_Task input_.
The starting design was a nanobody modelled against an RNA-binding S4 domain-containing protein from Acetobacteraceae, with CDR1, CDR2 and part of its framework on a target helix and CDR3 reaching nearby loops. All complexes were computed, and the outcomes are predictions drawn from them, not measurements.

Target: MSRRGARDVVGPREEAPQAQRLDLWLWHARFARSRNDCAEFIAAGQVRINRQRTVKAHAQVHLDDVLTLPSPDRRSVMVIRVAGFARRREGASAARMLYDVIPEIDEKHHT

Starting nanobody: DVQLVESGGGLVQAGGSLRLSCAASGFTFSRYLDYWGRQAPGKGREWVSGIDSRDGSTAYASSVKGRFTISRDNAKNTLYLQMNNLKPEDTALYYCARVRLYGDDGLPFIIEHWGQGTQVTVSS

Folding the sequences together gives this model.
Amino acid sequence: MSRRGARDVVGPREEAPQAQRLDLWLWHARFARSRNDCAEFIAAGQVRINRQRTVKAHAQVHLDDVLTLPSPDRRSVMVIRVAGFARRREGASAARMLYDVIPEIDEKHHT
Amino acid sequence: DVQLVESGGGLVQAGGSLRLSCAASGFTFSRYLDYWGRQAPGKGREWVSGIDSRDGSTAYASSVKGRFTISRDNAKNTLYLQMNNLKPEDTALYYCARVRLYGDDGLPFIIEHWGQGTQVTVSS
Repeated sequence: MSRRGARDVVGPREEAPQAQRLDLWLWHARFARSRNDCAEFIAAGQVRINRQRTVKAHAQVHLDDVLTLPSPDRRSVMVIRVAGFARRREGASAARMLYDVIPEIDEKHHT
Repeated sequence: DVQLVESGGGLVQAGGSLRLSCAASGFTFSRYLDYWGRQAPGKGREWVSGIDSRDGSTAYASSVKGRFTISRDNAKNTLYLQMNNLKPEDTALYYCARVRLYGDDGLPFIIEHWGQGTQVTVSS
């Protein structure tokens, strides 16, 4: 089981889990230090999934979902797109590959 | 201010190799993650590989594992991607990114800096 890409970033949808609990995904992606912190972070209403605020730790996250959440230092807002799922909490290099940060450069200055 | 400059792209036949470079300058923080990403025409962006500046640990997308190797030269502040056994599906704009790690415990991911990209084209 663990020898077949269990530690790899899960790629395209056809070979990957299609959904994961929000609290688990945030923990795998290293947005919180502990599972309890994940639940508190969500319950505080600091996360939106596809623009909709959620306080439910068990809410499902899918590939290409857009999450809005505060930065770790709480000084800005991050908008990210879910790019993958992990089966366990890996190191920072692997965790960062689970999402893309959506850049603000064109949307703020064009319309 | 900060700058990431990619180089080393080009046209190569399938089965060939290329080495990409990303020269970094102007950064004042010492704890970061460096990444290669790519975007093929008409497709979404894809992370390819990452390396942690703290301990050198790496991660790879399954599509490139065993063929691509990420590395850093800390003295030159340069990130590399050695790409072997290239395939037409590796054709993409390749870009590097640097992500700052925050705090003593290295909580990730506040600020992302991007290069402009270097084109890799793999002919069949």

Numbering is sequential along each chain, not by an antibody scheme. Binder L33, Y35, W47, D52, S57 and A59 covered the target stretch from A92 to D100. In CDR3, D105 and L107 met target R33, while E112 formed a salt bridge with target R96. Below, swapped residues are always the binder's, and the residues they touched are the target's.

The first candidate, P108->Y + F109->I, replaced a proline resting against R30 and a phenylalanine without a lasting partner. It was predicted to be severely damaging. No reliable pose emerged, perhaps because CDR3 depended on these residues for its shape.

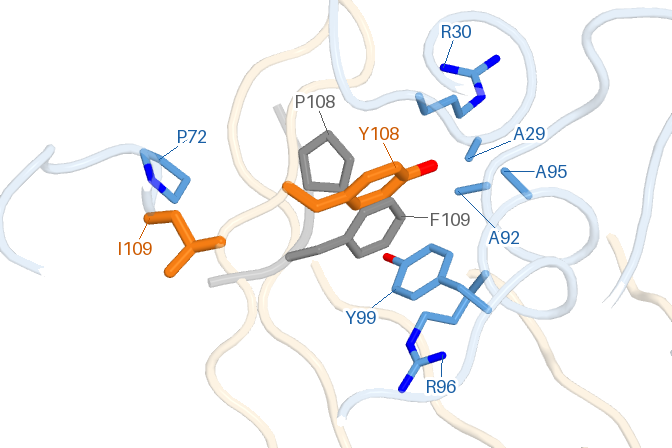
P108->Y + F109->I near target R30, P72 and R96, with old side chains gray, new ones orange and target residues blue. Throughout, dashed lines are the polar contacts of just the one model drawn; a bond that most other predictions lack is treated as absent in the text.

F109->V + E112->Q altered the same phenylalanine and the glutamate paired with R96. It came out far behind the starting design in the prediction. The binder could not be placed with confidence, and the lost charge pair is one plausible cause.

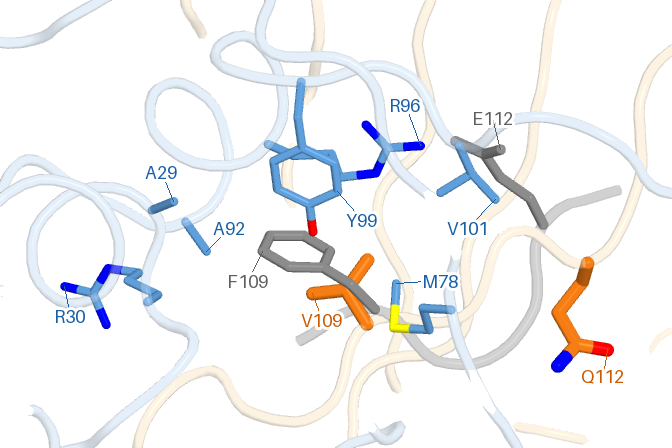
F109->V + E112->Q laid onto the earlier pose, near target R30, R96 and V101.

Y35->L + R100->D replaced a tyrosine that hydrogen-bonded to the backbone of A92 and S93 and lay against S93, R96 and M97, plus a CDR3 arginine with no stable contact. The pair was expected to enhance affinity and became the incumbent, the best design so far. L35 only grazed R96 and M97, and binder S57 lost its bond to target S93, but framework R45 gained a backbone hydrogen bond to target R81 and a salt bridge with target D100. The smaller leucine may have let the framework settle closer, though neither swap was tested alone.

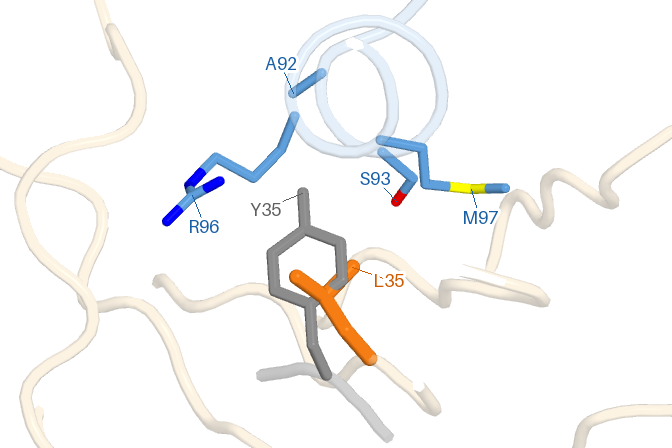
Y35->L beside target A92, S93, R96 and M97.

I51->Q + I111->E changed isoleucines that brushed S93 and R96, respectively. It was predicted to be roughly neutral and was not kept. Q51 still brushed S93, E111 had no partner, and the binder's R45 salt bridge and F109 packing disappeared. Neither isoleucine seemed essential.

_The task_. Retype exactly the lines of the data above, starting at its first line and finishing with the line that has "Folding the sequences" in it.

_Answer to this task_.
The starting design was a nanobody modelled against an RNA-binding S4 domain-containing protein from Acetobacteraceae, with CDR1, CDR2 and part of its framework on a target helix and CDR3 reaching nearby loops. All complexes were computed, and the outcomes are predictions drawn from them, not measurements.

Target: MSRRGARDVVGPREEAPQAQRLDLWLWHARFARSRNDCAEFIAAGQVRINRQRTVKAHAQVHLDDVLTLPSPDRRSVMVIRVAGFARRREGASAARMLYDVIPEIDEKHHT

Starting nanobody: DVQLVESGGGLVQAGGSLRLSCAASGFTFSRYLDYWGRQAPGKGREWVSGIDSRDGSTAYASSVKGRFTISRDNAKNTLYLQMNNLKPEDTALYYCARVRLYGDDGLPFIIEHWGQGTQVTVSS

Folding the sequences together gives this model.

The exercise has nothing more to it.